Riversdale said the mining contract covered all aspects of the proposed $US800 million-plus open cut mine, including exploration, feasibility, development, operations, fiscal regime, rehabilitation and mine closure requirements.
Riversdale executive chairman Michael O’Keefe said the granting of the contract represented a significant event for the company and was an outstanding achievement.
A joint venture between Riversdale and Tata Steel, Benga is aimed to start producing coal in 2010.
The bleaker times for Africa’s mining industry should lower development costs, as Riversdale said it would take into account the significant downward shift in underlying cost structures in the project’s feasibility study, which is currently underway.
Major savings are expected to be made in the cost of key contractors and capital equipment.
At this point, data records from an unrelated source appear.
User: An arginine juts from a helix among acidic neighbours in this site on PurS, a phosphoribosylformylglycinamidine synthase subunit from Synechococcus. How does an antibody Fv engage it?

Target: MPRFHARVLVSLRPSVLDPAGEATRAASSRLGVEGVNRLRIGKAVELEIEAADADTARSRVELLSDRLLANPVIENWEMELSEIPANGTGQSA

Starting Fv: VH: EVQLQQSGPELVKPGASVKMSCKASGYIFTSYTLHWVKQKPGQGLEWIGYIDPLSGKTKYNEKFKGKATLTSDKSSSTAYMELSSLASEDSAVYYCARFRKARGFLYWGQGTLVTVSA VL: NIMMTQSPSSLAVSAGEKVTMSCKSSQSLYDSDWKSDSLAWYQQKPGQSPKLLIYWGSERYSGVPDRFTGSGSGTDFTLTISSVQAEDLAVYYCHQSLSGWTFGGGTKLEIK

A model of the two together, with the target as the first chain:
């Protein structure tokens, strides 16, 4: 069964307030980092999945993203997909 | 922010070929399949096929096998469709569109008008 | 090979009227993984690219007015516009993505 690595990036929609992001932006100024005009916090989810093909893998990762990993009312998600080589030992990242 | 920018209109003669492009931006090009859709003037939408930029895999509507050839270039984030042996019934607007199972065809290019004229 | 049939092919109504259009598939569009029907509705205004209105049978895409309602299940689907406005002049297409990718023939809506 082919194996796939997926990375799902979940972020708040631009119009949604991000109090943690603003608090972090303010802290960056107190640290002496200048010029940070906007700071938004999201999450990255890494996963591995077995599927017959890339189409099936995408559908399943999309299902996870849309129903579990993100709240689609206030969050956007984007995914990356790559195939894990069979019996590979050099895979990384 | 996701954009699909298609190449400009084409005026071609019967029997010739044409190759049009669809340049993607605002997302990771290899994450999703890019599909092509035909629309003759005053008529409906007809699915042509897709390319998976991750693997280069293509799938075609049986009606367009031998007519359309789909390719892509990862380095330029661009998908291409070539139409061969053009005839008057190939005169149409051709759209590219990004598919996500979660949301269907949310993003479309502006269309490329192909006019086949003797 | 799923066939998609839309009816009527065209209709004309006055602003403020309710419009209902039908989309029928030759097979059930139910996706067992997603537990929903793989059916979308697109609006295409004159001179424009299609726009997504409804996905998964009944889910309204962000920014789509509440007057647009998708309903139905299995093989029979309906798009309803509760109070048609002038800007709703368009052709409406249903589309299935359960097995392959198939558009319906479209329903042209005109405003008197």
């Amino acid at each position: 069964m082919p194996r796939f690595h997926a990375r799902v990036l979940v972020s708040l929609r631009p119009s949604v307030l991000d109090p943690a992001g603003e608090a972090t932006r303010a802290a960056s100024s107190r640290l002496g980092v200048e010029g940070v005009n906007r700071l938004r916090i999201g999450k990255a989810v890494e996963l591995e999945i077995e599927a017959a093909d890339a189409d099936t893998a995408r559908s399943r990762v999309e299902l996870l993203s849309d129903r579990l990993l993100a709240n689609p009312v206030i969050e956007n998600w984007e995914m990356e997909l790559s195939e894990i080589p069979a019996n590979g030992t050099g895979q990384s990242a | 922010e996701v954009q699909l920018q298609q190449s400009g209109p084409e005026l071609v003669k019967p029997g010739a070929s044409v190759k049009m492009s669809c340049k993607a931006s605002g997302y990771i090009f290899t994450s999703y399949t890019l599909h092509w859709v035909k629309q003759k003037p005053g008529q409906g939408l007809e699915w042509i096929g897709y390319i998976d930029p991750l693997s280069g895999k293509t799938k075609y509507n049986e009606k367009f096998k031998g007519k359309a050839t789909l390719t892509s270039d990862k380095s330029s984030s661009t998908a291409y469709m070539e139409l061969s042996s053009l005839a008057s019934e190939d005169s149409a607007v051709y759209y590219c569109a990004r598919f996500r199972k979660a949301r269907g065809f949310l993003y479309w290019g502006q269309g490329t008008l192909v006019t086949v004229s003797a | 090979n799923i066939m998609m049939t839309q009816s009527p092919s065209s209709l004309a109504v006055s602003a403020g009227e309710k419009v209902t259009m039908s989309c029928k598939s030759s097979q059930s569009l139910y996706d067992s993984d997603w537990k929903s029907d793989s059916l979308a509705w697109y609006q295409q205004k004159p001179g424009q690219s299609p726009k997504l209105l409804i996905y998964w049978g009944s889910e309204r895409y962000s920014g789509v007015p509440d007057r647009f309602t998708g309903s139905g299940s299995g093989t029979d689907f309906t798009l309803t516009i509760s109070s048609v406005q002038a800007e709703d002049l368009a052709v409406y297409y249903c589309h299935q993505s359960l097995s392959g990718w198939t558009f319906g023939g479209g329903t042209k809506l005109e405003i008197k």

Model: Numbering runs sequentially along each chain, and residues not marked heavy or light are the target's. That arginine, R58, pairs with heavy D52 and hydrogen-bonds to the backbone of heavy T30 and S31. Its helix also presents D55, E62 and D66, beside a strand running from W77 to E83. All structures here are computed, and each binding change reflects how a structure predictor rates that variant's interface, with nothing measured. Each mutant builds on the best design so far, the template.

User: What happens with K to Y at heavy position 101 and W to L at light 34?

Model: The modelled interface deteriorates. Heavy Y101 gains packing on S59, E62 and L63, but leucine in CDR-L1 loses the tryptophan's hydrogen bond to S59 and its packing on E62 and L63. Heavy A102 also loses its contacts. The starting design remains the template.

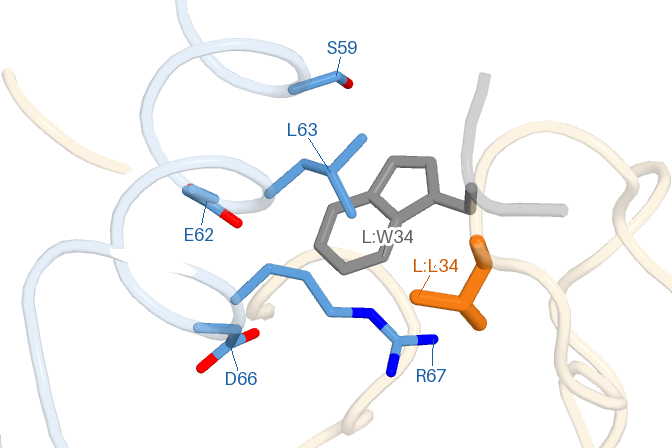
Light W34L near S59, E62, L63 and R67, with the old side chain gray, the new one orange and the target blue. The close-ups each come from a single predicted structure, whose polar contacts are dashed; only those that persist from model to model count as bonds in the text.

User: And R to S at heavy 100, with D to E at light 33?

“The mining industry in Africa is experiencing the effects of the downturn as elsewhere in the world,” O’Keefe said.
“However, Riversdale Mining is fortunate enough to have cash in the bank and a project primed for development.
“This is a great time to be scaling up a project in terms of the availability of and access to competitively priced services and equipment.”
Riversdale aims to ramp up to full production of 20Mt per annum, including 6Mtpa of hard coking coal and 6Mtpa of thermal coal of saleable product.
Benga has 181.3Mt of proved coal reserves and 92Mt of probable reserves.
Shares in Riversdale closed down A1c to $4.28 yesterday.